◆ Exercise data:

▼▼▼

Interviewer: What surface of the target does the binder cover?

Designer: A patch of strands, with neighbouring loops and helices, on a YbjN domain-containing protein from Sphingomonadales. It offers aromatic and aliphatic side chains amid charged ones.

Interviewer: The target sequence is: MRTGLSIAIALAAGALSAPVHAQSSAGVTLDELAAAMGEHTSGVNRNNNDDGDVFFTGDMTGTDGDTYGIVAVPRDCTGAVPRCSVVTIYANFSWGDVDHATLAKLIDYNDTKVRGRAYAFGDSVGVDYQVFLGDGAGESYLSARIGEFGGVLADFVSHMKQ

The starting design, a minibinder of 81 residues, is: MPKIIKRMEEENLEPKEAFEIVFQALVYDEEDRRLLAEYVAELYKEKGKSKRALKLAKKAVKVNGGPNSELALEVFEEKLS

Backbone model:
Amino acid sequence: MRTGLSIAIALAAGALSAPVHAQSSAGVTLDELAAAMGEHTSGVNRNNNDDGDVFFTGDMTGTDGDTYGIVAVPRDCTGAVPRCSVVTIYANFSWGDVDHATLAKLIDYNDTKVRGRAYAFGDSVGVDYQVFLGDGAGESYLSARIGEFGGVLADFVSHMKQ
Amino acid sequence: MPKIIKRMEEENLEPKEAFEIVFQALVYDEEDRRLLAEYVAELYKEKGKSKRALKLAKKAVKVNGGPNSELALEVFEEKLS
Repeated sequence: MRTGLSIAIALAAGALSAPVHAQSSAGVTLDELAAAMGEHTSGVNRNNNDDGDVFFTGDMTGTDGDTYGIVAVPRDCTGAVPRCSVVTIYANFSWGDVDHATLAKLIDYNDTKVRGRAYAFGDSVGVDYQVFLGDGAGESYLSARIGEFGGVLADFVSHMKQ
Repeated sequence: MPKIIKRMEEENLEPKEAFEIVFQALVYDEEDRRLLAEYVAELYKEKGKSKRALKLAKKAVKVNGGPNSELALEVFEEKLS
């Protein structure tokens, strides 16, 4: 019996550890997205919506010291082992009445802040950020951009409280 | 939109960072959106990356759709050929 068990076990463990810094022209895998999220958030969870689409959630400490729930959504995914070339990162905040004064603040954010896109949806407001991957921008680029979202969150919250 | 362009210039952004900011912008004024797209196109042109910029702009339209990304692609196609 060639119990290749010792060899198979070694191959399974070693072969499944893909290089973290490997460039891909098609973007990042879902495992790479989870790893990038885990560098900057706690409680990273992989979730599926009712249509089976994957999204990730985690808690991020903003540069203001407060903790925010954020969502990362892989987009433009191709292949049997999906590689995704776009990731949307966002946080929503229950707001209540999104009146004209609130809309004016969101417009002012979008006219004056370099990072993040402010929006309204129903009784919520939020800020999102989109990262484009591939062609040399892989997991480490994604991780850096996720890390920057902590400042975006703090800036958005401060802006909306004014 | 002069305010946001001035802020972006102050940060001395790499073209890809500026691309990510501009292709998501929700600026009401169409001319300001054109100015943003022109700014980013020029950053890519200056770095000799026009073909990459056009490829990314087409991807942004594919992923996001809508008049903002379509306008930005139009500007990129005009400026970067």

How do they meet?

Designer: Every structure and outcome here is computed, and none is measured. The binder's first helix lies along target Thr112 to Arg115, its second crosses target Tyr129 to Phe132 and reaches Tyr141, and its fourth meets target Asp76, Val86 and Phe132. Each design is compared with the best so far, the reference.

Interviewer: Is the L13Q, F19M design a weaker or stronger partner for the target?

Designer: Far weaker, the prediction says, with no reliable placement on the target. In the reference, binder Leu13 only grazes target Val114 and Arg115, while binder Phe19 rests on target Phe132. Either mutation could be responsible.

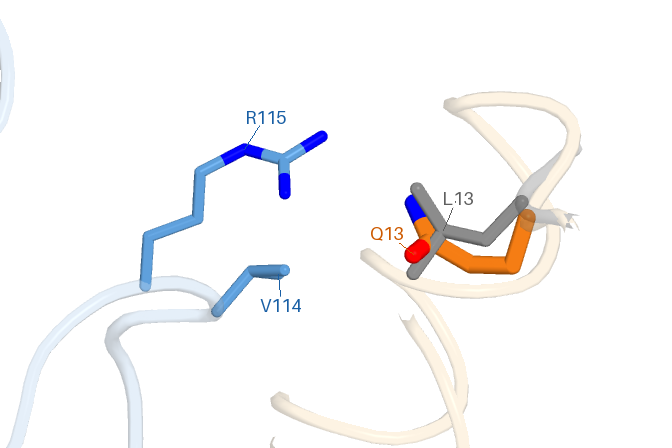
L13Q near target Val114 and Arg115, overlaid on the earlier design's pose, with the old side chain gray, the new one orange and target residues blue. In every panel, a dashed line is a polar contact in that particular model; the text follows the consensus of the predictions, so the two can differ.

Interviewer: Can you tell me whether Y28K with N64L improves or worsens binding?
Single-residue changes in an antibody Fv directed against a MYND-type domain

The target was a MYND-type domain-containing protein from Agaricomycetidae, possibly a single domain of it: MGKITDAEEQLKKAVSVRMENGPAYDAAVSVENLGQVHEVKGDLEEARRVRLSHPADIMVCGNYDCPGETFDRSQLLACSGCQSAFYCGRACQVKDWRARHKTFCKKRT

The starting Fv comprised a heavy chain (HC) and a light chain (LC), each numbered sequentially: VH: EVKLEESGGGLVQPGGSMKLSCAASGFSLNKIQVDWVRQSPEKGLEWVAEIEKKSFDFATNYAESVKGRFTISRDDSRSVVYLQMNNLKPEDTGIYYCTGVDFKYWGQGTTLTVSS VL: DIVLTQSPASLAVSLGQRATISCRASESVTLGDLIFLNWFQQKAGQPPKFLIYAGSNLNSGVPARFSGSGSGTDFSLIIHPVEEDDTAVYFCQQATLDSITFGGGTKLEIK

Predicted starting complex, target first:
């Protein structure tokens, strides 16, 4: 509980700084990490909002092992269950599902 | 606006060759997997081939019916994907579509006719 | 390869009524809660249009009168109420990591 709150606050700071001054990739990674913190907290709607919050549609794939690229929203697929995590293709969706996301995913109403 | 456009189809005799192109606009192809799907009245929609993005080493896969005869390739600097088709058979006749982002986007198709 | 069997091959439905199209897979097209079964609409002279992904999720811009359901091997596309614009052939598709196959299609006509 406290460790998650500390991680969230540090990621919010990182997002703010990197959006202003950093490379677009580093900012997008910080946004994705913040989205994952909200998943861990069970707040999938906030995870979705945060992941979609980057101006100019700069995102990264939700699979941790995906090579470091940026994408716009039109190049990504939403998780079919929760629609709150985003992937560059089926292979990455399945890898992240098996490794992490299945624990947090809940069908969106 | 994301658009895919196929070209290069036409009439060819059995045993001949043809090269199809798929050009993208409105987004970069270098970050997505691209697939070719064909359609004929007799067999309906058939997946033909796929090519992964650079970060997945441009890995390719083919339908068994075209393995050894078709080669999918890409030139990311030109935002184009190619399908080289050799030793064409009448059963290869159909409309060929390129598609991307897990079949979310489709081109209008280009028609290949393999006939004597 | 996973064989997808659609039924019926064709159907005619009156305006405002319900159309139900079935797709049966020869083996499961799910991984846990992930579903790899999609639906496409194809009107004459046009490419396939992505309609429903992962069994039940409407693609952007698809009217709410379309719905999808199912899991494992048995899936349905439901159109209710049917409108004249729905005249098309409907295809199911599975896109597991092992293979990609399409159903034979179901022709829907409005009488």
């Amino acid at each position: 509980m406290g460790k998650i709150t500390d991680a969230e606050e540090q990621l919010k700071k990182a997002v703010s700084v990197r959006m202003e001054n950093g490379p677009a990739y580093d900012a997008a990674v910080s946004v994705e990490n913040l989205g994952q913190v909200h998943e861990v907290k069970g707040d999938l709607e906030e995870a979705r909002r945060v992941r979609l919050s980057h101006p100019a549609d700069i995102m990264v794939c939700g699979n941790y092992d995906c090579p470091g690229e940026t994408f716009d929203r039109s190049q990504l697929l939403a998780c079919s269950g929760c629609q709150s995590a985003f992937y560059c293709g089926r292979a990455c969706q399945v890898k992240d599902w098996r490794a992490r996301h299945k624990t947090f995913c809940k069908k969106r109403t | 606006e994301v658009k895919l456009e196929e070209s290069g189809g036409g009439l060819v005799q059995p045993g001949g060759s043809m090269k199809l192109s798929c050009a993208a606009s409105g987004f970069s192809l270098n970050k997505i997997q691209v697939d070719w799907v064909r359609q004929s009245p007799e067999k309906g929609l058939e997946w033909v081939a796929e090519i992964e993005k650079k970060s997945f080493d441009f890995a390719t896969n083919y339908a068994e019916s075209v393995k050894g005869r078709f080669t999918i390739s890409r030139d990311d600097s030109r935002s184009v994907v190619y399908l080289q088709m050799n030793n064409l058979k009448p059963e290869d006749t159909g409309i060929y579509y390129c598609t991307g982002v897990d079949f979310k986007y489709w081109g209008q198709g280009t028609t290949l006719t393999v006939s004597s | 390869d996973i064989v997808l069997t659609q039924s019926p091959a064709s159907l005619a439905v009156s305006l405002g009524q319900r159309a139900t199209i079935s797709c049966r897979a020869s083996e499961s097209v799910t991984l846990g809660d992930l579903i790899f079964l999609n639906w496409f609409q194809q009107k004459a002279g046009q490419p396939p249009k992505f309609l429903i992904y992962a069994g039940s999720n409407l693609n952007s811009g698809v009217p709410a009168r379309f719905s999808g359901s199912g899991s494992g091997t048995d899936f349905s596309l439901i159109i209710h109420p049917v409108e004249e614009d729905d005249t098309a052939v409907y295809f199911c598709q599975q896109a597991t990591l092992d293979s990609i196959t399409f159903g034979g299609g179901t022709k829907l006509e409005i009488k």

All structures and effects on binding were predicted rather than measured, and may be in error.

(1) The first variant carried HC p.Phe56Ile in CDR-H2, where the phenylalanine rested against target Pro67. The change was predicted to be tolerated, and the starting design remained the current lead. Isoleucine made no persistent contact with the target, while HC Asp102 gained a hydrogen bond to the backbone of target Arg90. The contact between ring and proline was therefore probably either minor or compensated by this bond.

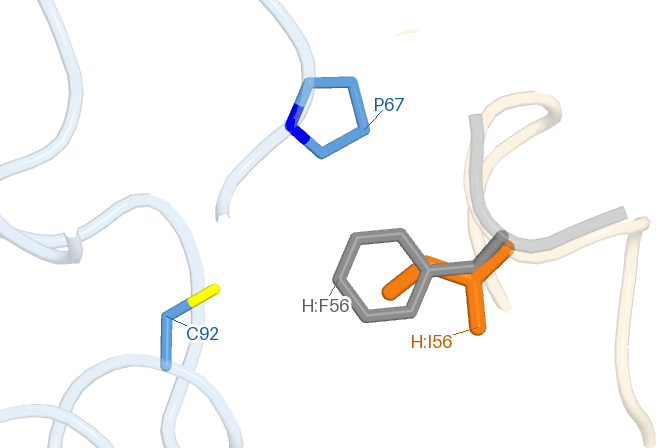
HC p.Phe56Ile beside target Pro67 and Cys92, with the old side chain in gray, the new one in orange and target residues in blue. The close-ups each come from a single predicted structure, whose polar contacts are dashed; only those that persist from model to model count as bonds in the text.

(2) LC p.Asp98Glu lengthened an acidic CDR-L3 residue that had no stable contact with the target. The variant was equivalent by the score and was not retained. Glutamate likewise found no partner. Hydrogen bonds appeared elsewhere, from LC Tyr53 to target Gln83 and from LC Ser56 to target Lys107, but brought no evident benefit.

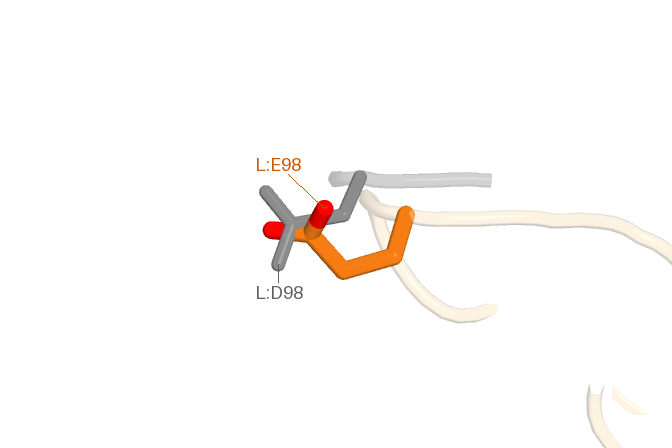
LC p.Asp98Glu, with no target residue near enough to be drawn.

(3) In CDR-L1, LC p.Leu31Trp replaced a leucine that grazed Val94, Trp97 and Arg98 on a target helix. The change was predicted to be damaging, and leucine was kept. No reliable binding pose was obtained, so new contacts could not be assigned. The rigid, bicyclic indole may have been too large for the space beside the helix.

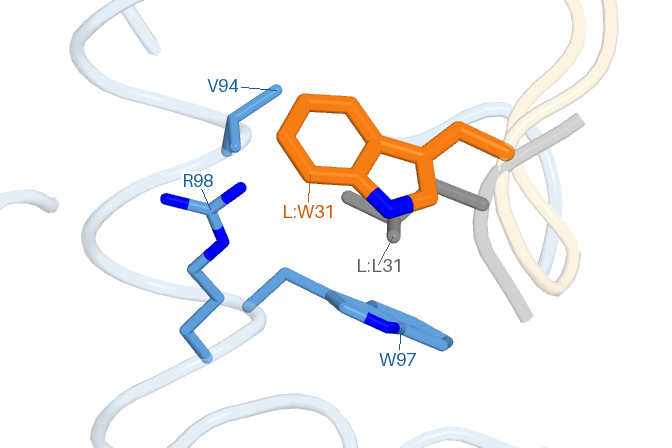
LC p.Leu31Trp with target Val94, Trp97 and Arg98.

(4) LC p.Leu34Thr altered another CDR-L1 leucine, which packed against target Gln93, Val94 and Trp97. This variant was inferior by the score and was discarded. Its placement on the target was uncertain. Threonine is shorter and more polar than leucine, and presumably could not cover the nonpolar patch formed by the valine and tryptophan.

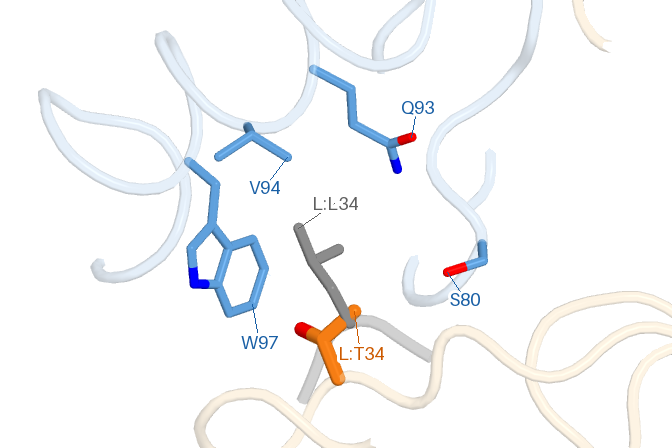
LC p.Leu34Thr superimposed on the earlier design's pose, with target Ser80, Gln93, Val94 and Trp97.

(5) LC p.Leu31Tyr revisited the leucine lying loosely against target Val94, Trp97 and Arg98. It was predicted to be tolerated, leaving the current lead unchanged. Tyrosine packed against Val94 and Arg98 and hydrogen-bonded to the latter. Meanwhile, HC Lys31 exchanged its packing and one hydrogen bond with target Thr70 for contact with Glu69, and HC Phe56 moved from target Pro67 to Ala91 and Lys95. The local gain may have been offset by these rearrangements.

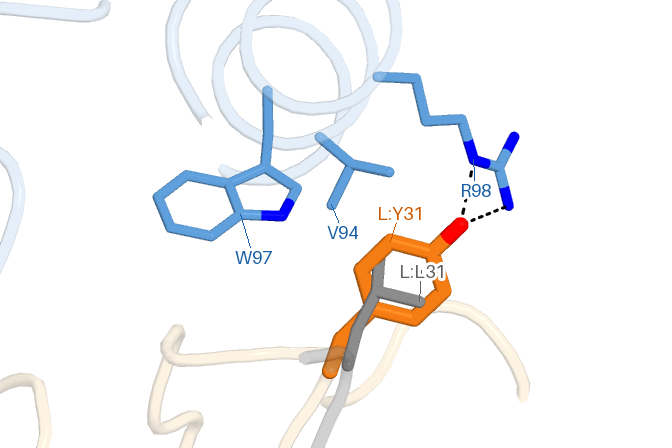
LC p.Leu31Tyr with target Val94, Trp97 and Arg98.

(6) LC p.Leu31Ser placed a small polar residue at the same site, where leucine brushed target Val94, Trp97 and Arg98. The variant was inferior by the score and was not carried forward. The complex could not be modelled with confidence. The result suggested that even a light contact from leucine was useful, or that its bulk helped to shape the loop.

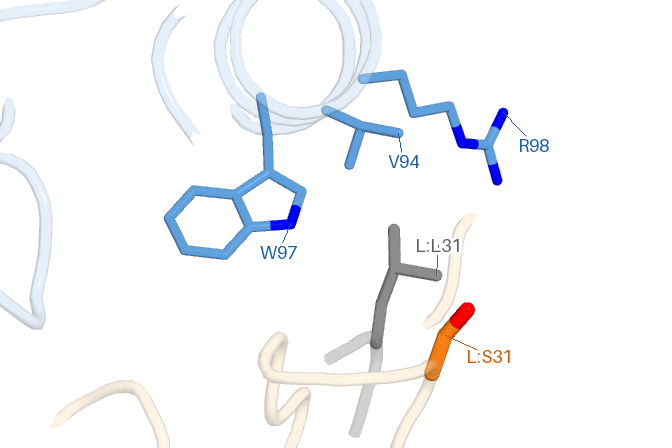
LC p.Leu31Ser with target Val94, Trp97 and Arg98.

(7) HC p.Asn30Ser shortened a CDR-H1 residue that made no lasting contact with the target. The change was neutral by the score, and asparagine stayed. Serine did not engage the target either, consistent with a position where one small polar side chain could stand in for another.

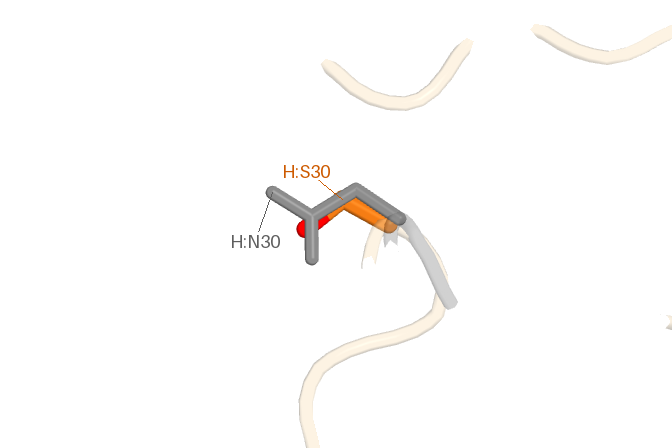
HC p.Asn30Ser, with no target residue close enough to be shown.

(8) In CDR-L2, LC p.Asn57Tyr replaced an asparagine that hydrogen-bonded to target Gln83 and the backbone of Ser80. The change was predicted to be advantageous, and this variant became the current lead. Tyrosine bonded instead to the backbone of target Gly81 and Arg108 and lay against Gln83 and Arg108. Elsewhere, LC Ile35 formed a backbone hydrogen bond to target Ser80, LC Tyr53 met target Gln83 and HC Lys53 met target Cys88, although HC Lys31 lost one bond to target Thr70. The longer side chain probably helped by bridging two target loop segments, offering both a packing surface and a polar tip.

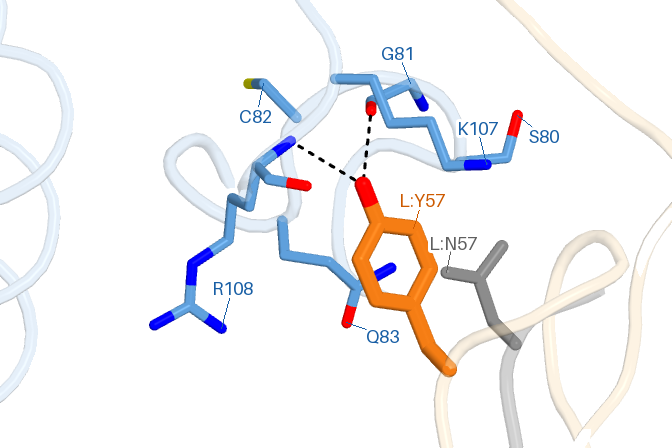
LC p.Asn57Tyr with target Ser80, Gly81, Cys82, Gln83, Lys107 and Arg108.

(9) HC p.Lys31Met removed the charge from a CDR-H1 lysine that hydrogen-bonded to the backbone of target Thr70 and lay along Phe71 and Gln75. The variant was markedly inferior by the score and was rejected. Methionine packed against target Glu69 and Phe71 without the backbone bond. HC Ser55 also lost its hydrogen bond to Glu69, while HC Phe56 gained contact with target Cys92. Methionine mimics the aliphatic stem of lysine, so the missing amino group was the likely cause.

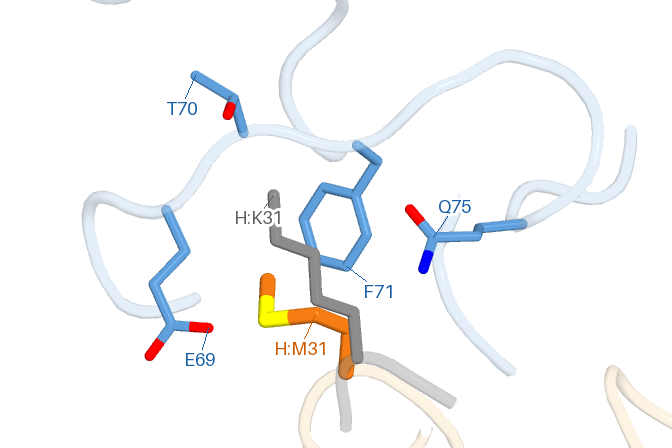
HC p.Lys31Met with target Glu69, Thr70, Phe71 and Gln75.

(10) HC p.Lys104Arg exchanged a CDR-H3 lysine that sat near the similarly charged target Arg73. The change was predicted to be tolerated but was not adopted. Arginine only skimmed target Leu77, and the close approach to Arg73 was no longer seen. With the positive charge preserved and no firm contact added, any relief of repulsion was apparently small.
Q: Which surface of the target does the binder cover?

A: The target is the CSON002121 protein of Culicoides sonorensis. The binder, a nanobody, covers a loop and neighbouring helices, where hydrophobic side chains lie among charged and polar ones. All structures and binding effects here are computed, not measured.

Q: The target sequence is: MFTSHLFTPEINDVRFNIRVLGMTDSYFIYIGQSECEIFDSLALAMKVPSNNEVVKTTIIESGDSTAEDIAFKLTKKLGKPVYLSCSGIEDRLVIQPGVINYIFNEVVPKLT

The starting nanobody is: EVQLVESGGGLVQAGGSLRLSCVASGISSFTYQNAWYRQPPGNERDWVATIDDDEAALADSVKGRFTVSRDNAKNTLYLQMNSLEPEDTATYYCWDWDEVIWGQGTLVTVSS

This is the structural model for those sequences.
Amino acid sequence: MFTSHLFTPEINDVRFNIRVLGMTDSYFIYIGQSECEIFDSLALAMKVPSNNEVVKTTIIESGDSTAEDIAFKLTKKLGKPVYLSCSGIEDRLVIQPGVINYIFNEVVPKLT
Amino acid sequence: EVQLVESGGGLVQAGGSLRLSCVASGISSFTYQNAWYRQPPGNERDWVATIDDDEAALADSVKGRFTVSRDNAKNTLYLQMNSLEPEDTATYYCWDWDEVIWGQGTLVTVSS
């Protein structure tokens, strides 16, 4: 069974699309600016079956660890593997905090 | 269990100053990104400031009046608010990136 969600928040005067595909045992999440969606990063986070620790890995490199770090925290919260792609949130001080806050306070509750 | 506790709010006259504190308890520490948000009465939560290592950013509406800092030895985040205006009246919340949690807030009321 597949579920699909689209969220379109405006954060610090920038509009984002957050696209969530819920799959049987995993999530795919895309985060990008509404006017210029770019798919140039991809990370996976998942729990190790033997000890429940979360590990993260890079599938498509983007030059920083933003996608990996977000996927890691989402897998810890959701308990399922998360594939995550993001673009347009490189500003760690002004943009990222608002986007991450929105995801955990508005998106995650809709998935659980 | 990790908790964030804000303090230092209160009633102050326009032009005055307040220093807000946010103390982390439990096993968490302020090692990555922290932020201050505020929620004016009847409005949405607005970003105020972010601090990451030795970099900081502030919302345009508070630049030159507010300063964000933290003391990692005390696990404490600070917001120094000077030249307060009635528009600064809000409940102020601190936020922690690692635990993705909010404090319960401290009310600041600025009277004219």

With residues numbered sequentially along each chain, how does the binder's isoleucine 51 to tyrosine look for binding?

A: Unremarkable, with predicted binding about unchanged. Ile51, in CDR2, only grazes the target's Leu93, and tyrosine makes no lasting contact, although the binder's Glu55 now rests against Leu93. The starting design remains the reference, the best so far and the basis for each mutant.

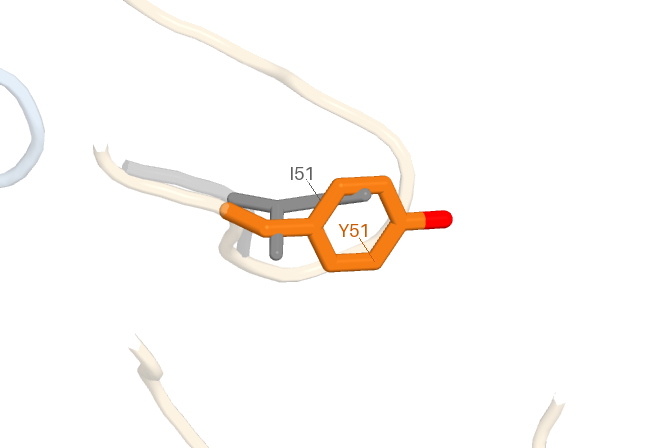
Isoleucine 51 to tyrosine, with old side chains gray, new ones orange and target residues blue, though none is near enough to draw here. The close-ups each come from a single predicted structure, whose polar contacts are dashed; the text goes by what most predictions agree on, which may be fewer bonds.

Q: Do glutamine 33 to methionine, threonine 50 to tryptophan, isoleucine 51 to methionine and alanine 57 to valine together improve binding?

▲▲▲

◆ Task goal:
Take the lines from the first line of the listing up to and including the line with "The starting design, a" and give them again exactly.

◆ Solution to the problem:
Interviewer: What surface of the target does the binder cover?

Designer: A patch of strands, with neighbouring loops and helices, on a YbjN domain-containing protein from Sphingomonadales. It offers aromatic and aliphatic side chains amid charged ones.

Interviewer: The target sequence is: MRTGLSIAIALAAGALSAPVHAQSSAGVTLDELAAAMGEHTSGVNRNNNDDGDVFFTGDMTGTDGDTYGIVAVPRDCTGAVPRCSVVTIYANFSWGDVDHATLAKLIDYNDTKVRGRAYAFGDSVGVDYQVFLGDGAGESYLSARIGEFGGVLADFVSHMKQ

The starting design, a minibinder of 81 residues, is: MPKIIKRMEEENLEPKEAFEIVFQALVYDEEDRRLLAEYVAELYKEKGKSKRALKLAKKAVKVNGGPNSELALEVFEEKLS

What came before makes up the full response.